Personal information
- Born: 1 September 1953 (age 72)

Chess career
- Country: Netherlands
- Title: Woman FIDE Master (1988)
- Peak rating: 2195 (January 1994)

= Hanneke van Parreren =

Dutch chess player (born 1953)

Hanneke van Parreren (born 1 September 1953) is a Dutch chess player who holds the FIDE title of Woman FIDE Master. She was a winner of the Dutch Women's Chess Championship (1985).

==Biography==
From the end of 1970s to the mid-1980s, Hanneke van Parreren was one of the leading Dutch women chess players. She won the Dutch Women's Chess Championships in 1985 (shared with Jessica Harmsen).

Hanneke van Parreren participated in many international chess tournaments. In 1985, in Amsterdam she shared 2nd place in the Women's World Chess Championship Atlantic European subzonal tournament. In 1990, in Oisterwijk Hanneke van Parreren ranked in 5th place in the Women's World Chess Championship West European subzonal tournament. In 1993, in Delden she shared 4th place in the Women's World Chess Championship West Europe Zonal tournament.

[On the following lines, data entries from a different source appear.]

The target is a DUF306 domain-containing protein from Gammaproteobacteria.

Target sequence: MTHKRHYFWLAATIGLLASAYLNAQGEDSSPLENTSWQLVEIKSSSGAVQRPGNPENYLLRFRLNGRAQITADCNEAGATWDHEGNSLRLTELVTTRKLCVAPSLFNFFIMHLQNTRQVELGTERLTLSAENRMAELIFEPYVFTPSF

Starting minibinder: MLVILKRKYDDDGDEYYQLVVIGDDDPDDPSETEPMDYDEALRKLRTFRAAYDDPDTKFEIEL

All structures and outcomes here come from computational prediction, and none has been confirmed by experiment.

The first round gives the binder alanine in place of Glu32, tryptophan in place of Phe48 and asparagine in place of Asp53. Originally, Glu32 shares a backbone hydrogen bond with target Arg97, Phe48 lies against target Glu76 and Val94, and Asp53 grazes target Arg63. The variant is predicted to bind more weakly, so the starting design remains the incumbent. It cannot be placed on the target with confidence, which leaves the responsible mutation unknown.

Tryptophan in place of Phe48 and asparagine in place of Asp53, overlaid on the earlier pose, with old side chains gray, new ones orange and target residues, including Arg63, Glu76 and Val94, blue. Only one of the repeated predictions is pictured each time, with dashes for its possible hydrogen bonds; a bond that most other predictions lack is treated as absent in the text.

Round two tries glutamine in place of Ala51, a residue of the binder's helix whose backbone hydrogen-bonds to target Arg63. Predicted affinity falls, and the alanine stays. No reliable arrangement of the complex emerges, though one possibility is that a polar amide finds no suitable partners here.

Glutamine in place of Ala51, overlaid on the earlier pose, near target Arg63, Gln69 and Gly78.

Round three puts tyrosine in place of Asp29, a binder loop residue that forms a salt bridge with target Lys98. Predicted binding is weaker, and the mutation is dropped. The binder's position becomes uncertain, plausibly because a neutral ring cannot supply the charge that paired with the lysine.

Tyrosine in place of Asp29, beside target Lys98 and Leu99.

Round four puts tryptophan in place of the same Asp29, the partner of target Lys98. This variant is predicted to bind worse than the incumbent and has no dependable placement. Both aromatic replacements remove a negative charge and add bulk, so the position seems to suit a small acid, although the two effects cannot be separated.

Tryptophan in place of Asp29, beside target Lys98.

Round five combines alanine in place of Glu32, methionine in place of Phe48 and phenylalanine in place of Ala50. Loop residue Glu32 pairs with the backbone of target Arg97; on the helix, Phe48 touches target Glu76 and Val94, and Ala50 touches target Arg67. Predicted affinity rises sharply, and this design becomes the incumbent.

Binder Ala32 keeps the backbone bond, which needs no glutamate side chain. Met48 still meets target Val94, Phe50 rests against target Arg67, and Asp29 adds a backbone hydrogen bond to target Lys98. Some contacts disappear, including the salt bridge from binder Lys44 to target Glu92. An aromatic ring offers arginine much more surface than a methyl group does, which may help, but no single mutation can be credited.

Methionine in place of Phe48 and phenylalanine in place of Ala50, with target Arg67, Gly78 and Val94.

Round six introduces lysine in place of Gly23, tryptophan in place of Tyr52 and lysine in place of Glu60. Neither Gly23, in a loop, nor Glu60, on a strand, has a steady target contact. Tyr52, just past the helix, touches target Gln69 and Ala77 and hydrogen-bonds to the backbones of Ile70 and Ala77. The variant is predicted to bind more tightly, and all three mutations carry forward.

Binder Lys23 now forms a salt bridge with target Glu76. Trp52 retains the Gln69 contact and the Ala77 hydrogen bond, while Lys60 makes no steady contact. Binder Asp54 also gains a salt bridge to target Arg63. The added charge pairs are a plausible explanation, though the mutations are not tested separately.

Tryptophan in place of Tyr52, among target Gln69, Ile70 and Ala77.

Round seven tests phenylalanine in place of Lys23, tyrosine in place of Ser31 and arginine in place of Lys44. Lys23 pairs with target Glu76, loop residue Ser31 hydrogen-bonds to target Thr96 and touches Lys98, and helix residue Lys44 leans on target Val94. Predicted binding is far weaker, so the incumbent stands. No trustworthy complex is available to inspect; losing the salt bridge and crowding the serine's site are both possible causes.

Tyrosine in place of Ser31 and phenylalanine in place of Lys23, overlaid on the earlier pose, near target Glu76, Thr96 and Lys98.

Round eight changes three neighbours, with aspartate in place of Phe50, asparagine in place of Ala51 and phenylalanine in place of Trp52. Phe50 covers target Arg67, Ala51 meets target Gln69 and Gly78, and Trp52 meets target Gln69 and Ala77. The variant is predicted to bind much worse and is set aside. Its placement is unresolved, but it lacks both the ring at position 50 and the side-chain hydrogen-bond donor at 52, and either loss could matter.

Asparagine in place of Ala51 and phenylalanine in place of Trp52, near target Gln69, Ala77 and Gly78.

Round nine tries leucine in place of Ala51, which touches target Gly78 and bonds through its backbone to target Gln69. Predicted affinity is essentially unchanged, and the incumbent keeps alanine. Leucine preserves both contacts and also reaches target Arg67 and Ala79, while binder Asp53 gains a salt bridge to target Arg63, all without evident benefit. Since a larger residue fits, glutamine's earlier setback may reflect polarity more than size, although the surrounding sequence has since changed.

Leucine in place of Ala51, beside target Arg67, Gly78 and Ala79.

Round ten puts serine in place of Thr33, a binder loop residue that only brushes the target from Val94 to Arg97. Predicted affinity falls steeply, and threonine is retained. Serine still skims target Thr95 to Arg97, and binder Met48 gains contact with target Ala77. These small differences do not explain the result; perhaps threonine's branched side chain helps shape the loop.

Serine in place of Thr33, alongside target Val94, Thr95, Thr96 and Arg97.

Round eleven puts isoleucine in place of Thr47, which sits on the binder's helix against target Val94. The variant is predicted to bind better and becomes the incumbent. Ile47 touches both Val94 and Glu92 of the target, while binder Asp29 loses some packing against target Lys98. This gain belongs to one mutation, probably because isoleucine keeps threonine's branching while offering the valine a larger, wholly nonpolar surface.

Hanneke van Parreren played for the Netherlands in the Women's Chess Olympiads:
- In 1978, at third board in the 8th Chess Olympiad (women) in Buenos Aires (+3, =3, -5),
- In 1980, at third board in the 9th Chess Olympiad (women) in Valletta (+3, =3, -5),
- In 1982, at first reserve board in the 10th Chess Olympiad (women) in Lucerne (+4, =4, -2),
- In 1994, at third board in the 31st Chess Olympiad (women) in Moscow (+3, =4, -3).

Hanneke van Parreren is the daughter of the psychologist Carel van Parreren and partner of Paul van der Sterren.